◆ Assigned task
Copy out every line of the data where the word "probably" is found.

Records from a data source
■ ■ ■

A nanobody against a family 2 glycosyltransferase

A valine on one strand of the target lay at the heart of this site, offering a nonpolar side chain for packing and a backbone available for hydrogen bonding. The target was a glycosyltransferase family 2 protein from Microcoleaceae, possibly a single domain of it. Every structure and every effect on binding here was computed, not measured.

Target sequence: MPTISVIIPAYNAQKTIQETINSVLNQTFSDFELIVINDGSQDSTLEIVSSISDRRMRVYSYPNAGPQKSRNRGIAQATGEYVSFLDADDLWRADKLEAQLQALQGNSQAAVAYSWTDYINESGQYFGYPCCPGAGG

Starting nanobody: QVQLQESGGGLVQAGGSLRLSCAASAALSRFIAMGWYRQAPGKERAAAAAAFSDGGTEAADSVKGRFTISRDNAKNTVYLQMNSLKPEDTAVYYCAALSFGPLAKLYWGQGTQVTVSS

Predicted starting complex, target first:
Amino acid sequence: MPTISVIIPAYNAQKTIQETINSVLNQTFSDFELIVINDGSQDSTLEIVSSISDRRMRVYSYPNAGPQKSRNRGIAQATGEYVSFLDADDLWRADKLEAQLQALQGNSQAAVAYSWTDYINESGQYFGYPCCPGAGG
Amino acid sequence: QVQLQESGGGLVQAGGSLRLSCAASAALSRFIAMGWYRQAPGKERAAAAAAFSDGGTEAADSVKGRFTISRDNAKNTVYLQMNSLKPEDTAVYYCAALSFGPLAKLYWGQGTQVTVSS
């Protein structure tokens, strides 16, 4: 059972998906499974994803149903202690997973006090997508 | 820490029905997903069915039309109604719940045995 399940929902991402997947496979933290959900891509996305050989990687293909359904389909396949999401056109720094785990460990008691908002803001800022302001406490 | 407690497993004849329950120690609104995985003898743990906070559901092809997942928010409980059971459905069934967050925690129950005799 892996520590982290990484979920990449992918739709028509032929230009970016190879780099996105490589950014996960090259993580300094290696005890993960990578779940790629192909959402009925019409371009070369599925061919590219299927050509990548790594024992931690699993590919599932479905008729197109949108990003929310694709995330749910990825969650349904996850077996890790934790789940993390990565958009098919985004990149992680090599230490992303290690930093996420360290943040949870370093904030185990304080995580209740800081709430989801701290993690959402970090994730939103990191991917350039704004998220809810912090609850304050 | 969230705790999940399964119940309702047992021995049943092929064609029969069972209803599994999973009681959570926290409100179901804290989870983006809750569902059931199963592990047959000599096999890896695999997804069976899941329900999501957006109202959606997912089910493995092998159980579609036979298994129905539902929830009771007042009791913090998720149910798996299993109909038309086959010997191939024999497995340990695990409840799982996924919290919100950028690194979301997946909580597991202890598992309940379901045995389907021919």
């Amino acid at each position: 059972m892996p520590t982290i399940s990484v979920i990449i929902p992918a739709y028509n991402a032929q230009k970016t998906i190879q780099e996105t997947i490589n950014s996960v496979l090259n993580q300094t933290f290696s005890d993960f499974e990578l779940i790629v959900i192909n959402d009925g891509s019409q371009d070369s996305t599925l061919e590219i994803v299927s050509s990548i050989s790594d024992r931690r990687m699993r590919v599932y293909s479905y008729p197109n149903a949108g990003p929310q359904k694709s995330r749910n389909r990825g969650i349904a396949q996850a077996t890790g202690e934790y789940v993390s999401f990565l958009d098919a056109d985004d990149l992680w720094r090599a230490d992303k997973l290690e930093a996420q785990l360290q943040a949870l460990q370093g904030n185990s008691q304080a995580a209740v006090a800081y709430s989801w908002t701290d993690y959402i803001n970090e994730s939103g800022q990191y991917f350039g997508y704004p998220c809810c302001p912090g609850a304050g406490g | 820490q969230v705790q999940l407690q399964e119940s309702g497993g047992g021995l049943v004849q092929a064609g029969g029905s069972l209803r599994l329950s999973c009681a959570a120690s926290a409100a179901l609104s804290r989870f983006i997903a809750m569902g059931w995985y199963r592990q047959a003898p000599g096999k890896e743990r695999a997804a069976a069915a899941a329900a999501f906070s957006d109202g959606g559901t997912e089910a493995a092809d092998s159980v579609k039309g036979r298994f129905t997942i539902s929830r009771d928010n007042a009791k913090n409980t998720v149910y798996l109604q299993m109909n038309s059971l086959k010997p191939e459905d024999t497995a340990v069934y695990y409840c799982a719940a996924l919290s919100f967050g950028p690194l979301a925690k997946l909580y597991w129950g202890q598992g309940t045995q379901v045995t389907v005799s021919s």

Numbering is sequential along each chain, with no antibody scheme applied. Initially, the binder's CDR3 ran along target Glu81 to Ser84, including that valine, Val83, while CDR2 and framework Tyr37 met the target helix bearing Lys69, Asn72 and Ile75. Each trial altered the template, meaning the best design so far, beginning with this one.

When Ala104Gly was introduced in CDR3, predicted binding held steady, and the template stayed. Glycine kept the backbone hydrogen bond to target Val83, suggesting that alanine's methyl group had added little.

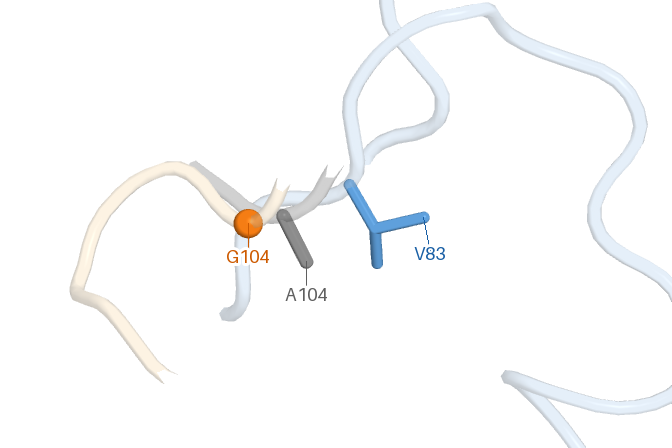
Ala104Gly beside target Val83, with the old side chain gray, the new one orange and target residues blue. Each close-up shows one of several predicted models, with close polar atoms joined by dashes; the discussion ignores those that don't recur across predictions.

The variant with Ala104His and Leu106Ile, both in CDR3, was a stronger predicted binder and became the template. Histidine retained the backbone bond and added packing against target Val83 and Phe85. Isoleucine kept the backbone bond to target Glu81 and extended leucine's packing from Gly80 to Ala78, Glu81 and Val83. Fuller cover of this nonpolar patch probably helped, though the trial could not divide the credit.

■ ■ ■

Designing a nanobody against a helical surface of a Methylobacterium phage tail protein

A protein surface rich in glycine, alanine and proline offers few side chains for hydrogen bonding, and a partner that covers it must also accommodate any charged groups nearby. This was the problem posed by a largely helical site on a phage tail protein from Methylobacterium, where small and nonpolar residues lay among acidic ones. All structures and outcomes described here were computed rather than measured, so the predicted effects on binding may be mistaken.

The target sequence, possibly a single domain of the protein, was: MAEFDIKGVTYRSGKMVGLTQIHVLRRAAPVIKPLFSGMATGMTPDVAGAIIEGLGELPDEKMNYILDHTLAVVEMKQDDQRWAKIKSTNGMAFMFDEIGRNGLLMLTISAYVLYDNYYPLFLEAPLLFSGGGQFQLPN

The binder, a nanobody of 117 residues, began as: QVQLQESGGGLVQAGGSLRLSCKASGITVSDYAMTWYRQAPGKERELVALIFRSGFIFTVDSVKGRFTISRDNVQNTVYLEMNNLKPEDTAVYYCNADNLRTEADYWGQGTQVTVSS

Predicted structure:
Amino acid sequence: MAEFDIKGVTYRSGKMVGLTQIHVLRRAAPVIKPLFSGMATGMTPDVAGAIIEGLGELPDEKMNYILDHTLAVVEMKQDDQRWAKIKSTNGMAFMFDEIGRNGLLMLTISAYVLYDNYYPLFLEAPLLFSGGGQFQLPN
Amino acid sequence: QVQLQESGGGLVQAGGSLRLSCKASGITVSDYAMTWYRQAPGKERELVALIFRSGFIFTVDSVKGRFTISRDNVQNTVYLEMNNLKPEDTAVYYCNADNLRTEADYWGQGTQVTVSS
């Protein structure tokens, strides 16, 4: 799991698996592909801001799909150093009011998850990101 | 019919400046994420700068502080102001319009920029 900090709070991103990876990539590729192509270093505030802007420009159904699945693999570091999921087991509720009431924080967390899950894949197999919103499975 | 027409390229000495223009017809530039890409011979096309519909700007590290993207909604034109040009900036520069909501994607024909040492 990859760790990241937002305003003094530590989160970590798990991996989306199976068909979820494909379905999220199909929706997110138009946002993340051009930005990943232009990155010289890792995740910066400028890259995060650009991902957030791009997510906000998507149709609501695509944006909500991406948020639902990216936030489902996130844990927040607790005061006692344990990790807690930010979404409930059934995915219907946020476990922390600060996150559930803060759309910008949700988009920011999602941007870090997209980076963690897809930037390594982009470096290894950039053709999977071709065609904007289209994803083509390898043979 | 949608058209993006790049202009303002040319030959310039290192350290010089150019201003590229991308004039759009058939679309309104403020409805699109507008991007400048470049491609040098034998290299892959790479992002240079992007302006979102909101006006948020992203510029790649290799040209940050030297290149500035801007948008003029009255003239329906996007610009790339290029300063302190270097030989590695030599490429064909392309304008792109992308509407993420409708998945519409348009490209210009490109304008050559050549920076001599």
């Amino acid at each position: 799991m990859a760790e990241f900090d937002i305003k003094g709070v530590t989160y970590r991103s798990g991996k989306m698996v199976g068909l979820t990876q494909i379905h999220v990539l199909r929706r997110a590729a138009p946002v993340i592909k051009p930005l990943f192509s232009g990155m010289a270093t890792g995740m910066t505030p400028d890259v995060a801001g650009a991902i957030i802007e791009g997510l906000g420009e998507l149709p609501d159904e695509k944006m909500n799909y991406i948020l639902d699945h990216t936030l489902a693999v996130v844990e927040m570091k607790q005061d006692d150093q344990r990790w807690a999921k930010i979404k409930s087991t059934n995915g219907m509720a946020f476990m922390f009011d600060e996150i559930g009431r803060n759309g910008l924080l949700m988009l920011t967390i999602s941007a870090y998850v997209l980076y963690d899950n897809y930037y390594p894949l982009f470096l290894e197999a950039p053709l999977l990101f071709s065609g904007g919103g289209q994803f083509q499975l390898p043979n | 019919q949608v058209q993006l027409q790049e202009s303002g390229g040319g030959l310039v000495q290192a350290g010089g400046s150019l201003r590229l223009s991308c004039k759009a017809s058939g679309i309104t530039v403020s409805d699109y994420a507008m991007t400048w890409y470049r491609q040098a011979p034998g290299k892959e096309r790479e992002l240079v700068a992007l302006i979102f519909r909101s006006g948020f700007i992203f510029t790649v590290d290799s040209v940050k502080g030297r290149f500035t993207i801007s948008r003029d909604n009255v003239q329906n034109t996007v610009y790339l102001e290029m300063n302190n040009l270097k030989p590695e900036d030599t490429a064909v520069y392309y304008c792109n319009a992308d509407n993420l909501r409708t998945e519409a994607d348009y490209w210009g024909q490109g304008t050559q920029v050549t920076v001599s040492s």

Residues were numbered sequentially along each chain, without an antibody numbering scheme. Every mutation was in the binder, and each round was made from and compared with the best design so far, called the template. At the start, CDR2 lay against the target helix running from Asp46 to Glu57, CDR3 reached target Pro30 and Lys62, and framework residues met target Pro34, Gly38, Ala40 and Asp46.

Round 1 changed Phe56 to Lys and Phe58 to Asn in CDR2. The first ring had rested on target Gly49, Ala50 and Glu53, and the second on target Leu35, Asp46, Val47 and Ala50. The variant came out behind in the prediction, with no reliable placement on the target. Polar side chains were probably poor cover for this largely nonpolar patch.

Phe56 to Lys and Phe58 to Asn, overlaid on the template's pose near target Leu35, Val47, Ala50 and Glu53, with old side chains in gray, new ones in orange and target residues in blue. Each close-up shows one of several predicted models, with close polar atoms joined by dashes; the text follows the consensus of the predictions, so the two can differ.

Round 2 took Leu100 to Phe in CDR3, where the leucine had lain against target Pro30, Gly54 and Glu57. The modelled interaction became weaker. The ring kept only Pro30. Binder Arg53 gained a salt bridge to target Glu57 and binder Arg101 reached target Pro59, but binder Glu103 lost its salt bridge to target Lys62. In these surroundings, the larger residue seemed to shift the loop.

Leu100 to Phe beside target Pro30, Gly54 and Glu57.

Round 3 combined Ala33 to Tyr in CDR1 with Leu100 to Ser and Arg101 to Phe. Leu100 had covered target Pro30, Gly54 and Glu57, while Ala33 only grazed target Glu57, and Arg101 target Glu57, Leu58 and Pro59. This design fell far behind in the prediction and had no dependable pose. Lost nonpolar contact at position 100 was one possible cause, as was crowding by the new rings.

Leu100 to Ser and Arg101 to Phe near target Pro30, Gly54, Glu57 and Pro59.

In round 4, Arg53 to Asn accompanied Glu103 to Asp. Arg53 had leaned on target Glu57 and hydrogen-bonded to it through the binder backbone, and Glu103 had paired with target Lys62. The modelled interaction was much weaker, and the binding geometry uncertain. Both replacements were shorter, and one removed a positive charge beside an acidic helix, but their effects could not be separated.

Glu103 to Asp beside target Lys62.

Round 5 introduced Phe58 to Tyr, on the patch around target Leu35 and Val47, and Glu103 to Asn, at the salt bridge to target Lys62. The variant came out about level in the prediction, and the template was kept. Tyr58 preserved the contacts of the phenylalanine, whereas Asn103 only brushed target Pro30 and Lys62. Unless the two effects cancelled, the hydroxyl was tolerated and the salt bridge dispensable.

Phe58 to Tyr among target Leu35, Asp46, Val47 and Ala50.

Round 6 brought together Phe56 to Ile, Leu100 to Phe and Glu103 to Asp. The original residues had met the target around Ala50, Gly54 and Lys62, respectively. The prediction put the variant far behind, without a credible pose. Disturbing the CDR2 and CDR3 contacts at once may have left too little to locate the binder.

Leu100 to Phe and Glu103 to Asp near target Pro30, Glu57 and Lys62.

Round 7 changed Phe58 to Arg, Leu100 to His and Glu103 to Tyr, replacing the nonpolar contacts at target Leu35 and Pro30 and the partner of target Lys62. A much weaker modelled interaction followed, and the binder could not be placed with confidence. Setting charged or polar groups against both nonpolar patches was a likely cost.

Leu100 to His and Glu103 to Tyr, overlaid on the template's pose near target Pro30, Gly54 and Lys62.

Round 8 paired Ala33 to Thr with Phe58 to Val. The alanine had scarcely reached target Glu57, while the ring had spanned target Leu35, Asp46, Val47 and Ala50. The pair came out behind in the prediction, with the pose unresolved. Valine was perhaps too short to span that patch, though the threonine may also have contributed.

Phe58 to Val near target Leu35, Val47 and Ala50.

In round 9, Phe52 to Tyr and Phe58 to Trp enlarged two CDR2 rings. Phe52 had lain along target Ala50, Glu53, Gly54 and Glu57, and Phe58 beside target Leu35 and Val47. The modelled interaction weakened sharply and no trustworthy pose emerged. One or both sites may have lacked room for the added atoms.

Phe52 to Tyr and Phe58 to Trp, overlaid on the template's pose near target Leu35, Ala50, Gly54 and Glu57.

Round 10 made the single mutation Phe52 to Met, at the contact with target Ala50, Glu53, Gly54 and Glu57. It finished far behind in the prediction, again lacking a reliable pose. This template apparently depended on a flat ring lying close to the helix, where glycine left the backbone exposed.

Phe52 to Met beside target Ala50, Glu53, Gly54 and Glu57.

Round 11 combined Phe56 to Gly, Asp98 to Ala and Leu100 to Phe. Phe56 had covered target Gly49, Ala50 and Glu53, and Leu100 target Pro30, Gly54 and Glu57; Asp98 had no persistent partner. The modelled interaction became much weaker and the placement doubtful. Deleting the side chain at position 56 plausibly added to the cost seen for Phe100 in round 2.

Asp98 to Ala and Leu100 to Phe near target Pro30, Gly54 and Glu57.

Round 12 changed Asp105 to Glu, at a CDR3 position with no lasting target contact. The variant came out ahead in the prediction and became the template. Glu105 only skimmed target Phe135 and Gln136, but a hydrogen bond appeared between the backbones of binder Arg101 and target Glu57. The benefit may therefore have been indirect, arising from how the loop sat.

■ ■ ■

◆ Your solution
The variant with Ala104His and Leu106Ile, both in CDR3, was a stronger predicted binder and became the template. Histidine retained the backbone bond and added packing against target Val83 and Phe85. Isoleucine kept the backbone bond to target Glu81 and extended leucine's packing from Gly80 to Ala78, Glu81 and Val83. Fuller cover of this nonpolar patch probably helped, though the trial could not divide the credit.
Round 1 changed Phe56 to Lys and Phe58 to Asn in CDR2. The first ring had rested on target Gly49, Ala50 and Glu53, and the second on target Leu35, Asp46, Val47 and Ala50. The variant came out behind in the prediction, with no reliable placement on the target. Polar side chains were probably poor cover for this largely nonpolar patch.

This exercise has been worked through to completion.